[Start of section]
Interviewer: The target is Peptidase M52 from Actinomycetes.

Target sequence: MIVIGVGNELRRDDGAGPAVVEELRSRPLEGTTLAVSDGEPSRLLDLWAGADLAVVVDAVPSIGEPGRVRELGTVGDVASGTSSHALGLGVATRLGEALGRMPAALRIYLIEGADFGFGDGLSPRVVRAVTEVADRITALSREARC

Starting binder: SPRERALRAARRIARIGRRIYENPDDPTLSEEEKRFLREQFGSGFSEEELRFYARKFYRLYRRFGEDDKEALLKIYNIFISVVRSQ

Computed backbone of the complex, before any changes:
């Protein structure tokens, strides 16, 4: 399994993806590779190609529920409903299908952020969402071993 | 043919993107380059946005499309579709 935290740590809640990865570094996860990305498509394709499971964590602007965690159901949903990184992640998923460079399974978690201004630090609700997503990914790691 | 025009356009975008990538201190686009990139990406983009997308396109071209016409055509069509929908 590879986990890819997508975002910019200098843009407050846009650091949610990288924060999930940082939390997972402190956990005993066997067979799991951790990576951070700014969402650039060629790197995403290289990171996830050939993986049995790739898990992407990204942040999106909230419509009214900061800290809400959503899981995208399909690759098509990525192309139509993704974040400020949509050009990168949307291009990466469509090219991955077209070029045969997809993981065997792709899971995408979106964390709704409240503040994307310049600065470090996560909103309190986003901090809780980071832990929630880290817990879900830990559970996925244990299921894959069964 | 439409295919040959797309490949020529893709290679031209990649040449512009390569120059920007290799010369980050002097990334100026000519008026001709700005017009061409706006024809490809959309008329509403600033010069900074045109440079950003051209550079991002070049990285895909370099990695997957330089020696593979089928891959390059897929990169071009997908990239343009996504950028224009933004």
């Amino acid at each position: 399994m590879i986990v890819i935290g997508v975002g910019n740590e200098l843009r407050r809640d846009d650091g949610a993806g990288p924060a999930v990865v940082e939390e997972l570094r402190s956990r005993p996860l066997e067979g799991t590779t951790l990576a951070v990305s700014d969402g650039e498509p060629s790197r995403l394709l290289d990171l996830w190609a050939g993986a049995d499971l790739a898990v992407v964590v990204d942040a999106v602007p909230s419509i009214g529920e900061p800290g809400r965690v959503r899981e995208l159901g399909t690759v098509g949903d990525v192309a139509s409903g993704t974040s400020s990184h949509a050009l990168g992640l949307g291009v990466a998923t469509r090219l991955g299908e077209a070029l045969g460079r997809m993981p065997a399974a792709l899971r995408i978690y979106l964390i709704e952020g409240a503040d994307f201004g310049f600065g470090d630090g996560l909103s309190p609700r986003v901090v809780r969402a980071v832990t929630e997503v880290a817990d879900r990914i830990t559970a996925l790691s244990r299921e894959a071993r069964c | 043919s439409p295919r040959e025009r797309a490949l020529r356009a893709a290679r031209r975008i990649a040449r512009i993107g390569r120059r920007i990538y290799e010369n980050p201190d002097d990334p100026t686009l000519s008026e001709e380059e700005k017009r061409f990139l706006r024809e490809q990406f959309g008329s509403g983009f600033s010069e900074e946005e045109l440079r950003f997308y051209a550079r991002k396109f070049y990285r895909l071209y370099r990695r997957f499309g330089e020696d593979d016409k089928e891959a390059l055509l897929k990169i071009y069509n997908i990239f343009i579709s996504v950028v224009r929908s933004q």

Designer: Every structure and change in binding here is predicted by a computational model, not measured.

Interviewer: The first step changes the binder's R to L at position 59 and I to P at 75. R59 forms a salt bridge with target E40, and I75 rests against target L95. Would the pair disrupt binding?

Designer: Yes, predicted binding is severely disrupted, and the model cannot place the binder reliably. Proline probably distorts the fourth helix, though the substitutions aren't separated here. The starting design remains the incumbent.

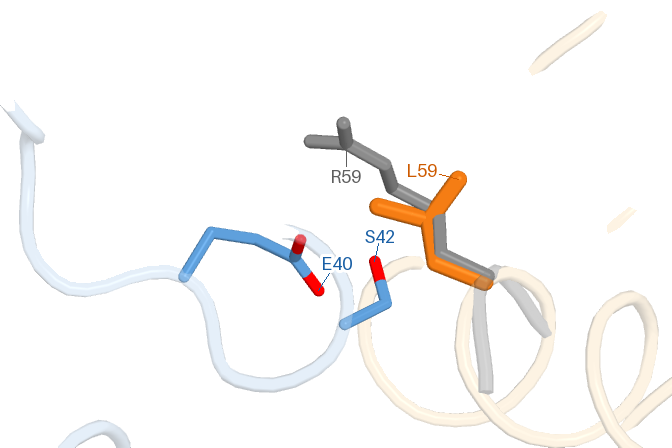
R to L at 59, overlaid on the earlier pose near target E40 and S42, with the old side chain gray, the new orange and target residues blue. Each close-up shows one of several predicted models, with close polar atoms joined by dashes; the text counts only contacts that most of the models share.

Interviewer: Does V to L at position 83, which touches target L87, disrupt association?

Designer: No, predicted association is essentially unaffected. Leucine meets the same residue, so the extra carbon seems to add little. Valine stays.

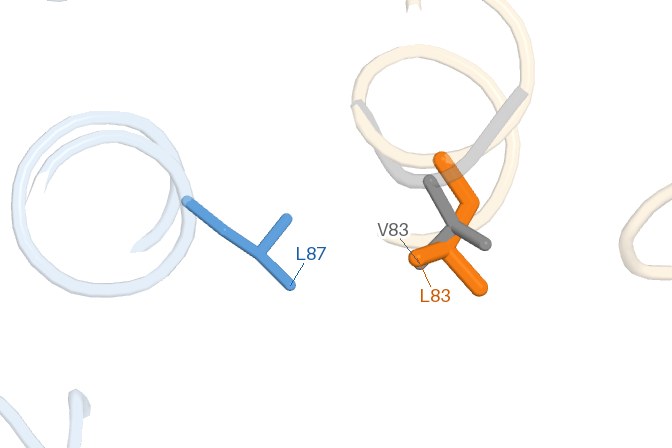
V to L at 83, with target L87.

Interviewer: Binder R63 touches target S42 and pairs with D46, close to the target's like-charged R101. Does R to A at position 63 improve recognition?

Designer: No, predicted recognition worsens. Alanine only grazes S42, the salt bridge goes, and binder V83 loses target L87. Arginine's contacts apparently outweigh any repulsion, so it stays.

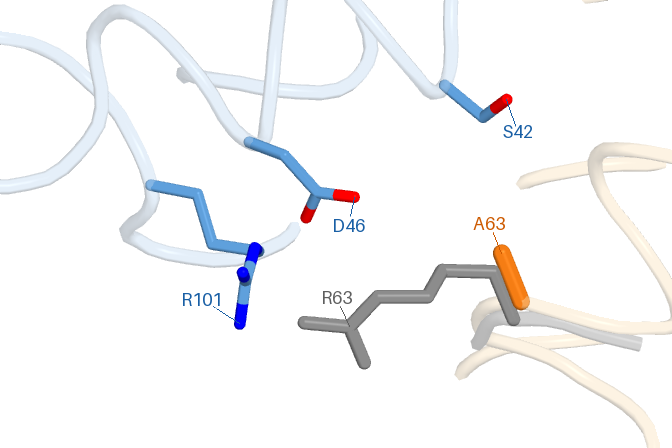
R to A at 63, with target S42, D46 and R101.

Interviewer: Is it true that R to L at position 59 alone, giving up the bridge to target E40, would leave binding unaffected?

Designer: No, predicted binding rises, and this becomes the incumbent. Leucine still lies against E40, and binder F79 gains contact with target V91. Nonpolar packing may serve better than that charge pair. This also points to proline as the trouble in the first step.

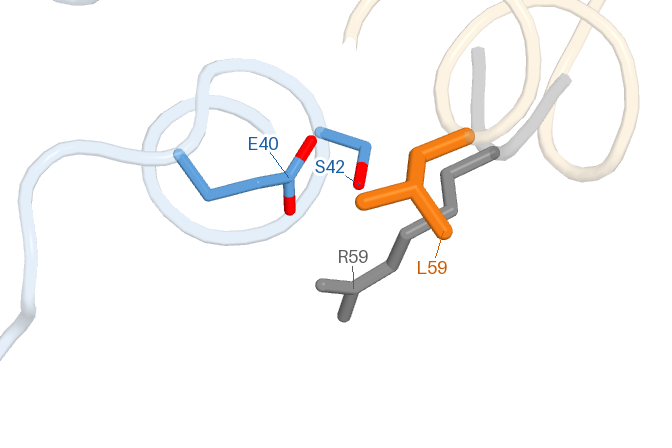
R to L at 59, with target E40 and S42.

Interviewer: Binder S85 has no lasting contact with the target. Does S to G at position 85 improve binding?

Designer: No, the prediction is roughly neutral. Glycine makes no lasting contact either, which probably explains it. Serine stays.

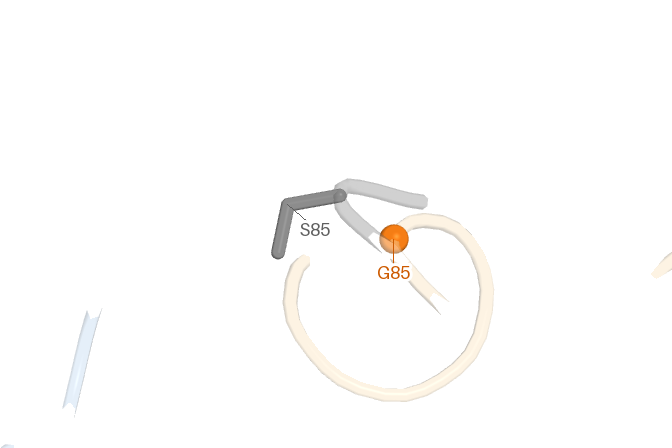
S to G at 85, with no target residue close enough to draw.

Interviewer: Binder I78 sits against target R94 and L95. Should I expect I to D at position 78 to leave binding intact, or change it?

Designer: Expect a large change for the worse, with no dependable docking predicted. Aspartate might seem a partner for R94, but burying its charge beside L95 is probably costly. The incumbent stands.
[End of section]
Exercise brief: Transcribe the material exactly, leaving every picture out.

Result of this task:
Interviewer: The target is Peptidase M52 from Actinomycetes.

Target sequence: MIVIGVGNELRRDDGAGPAVVEELRSRPLEGTTLAVSDGEPSRLLDLWAGADLAVVVDAVPSIGEPGRVRELGTVGDVASGTSSHALGLGVATRLGEALGRMPAALRIYLIEGADFGFGDGLSPRVVRAVTEVADRITALSREARC

Starting binder: SPRERALRAARRIARIGRRIYENPDDPTLSEEEKRFLREQFGSGFSEEELRFYARKFYRLYRRFGEDDKEALLKIYNIFISVVRSQ

Computed backbone of the complex, before any changes:
């Protein structure tokens, strides 16, 4: 399994993806590779190609529920409903299908952020969402071993 | 043919993107380059946005499309579709 935290740590809640990865570094996860990305498509394709499971964590602007965690159901949903990184992640998923460079399974978690201004630090609700997503990914790691 | 025009356009975008990538201190686009990139990406983009997308396109071209016409055509069509929908 590879986990890819997508975002910019200098843009407050846009650091949610990288924060999930940082939390997972402190956990005993066997067979799991951790990576951070700014969402650039060629790197995403290289990171996830050939993986049995790739898990992407990204942040999106909230419509009214900061800290809400959503899981995208399909690759098509990525192309139509993704974040400020949509050009990168949307291009990466469509090219991955077209070029045969997809993981065997792709899971995408979106964390709704409240503040994307310049600065470090996560909103309190986003901090809780980071832990929630880290817990879900830990559970996925244990299921894959069964 | 439409295919040959797309490949020529893709290679031209990649040449512009390569120059920007290799010369980050002097990334100026000519008026001709700005017009061409706006024809490809959309008329509403600033010069900074045109440079950003051209550079991002070049990285895909370099990695997957330089020696593979089928891959390059897929990169071009997908990239343009996504950028224009933004």
């Amino acid at each position: 399994m590879i986990v890819i935290g997508v975002g910019n740590e200098l843009r407050r809640d846009d650091g949610a993806g990288p924060a999930v990865v940082e939390e997972l570094r402190s956990r005993p996860l066997e067979g799991t590779t951790l990576a951070v990305s700014d969402g650039e498509p060629s790197r995403l394709l290289d990171l996830w190609a050939g993986a049995d499971l790739a898990v992407v964590v990204d942040a999106v602007p909230s419509i009214g529920e900061p800290g809400r965690v959503r899981e995208l159901g399909t690759v098509g949903d990525v192309a139509s409903g993704t974040s400020s990184h949509a050009l990168g992640l949307g291009v990466a998923t469509r090219l991955g299908e077209a070029l045969g460079r997809m993981p065997a399974a792709l899971r995408i978690y979106l964390i709704e952020g409240a503040d994307f201004g310049f600065g470090d630090g996560l909103s309190p609700r986003v901090v809780r969402a980071v832990t929630e997503v880290a817990d879900r990914i830990t559970a996925l790691s244990r299921e894959a071993r069964c | 043919s439409p295919r040959e025009r797309a490949l020529r356009a893709a290679r031209r975008i990649a040449r512009i993107g390569r120059r920007i990538y290799e010369n980050p201190d002097d990334p100026t686009l000519s008026e001709e380059e700005k017009r061409f990139l706006r024809e490809q990406f959309g008329s509403g983009f600033s010069e900074e946005e045109l440079r950003f997308y051209a550079r991002k396109f070049y990285r895909l071209y370099r990695r997957f499309g330089e020696d593979d016409k089928e891959a390059l055509l897929k990169i071009y069509n997908i990239f343009i579709s996504v950028v224009r929908s933004q």

Designer: Every structure and change in binding here is predicted by a computational model, not measured.

Interviewer: The first step changes the binder's R to L at position 59 and I to P at 75. R59 forms a salt bridge with target E40, and I75 rests against target L95. Would the pair disrupt binding?

Designer: Yes, predicted binding is severely disrupted, and the model cannot place the binder reliably. Proline probably distorts the fourth helix, though the substitutions aren't separated here. The starting design remains the incumbent.

R to L at 59, overlaid on the earlier pose near target E40 and S42, with the old side chain gray, the new orange and target residues blue. Each close-up shows one of several predicted models, with close polar atoms joined by dashes; the text counts only contacts that most of the models share.

Interviewer: Does V to L at position 83, which touches target L87, disrupt association?

Designer: No, predicted association is essentially unaffected. Leucine meets the same residue, so the extra carbon seems to add little. Valine stays.

V to L at 83, with target L87.

Interviewer: Binder R63 touches target S42 and pairs with D46, close to the target's like-charged R101. Does R to A at position 63 improve recognition?

Designer: No, predicted recognition worsens. Alanine only grazes S42, the salt bridge goes, and binder V83 loses target L87. Arginine's contacts apparently outweigh any repulsion, so it stays.

R to A at 63, with target S42, D46 and R101.

Interviewer: Is it true that R to L at position 59 alone, giving up the bridge to target E40, would leave binding unaffected?

Designer: No, predicted binding rises, and this becomes the incumbent. Leucine still lies against E40, and binder F79 gains contact with target V91. Nonpolar packing may serve better than that charge pair. This also points to proline as the trouble in the first step.

R to L at 59, with target E40 and S42.

Interviewer: Binder S85 has no lasting contact with the target. Does S to G at position 85 improve binding?

Designer: No, the prediction is roughly neutral. Glycine makes no lasting contact either, which probably explains it. Serine stays.

S to G at 85, with no target residue close enough to draw.

Interviewer: Binder I78 sits against target R94 and L95. Should I expect I to D at position 78 to leave binding intact, or change it?

Designer: Expect a large change for the worse, with no dependable docking predicted. Aspartate might seem a partner for R94, but burying its charge beside L95 is probably costly. The incumbent stands.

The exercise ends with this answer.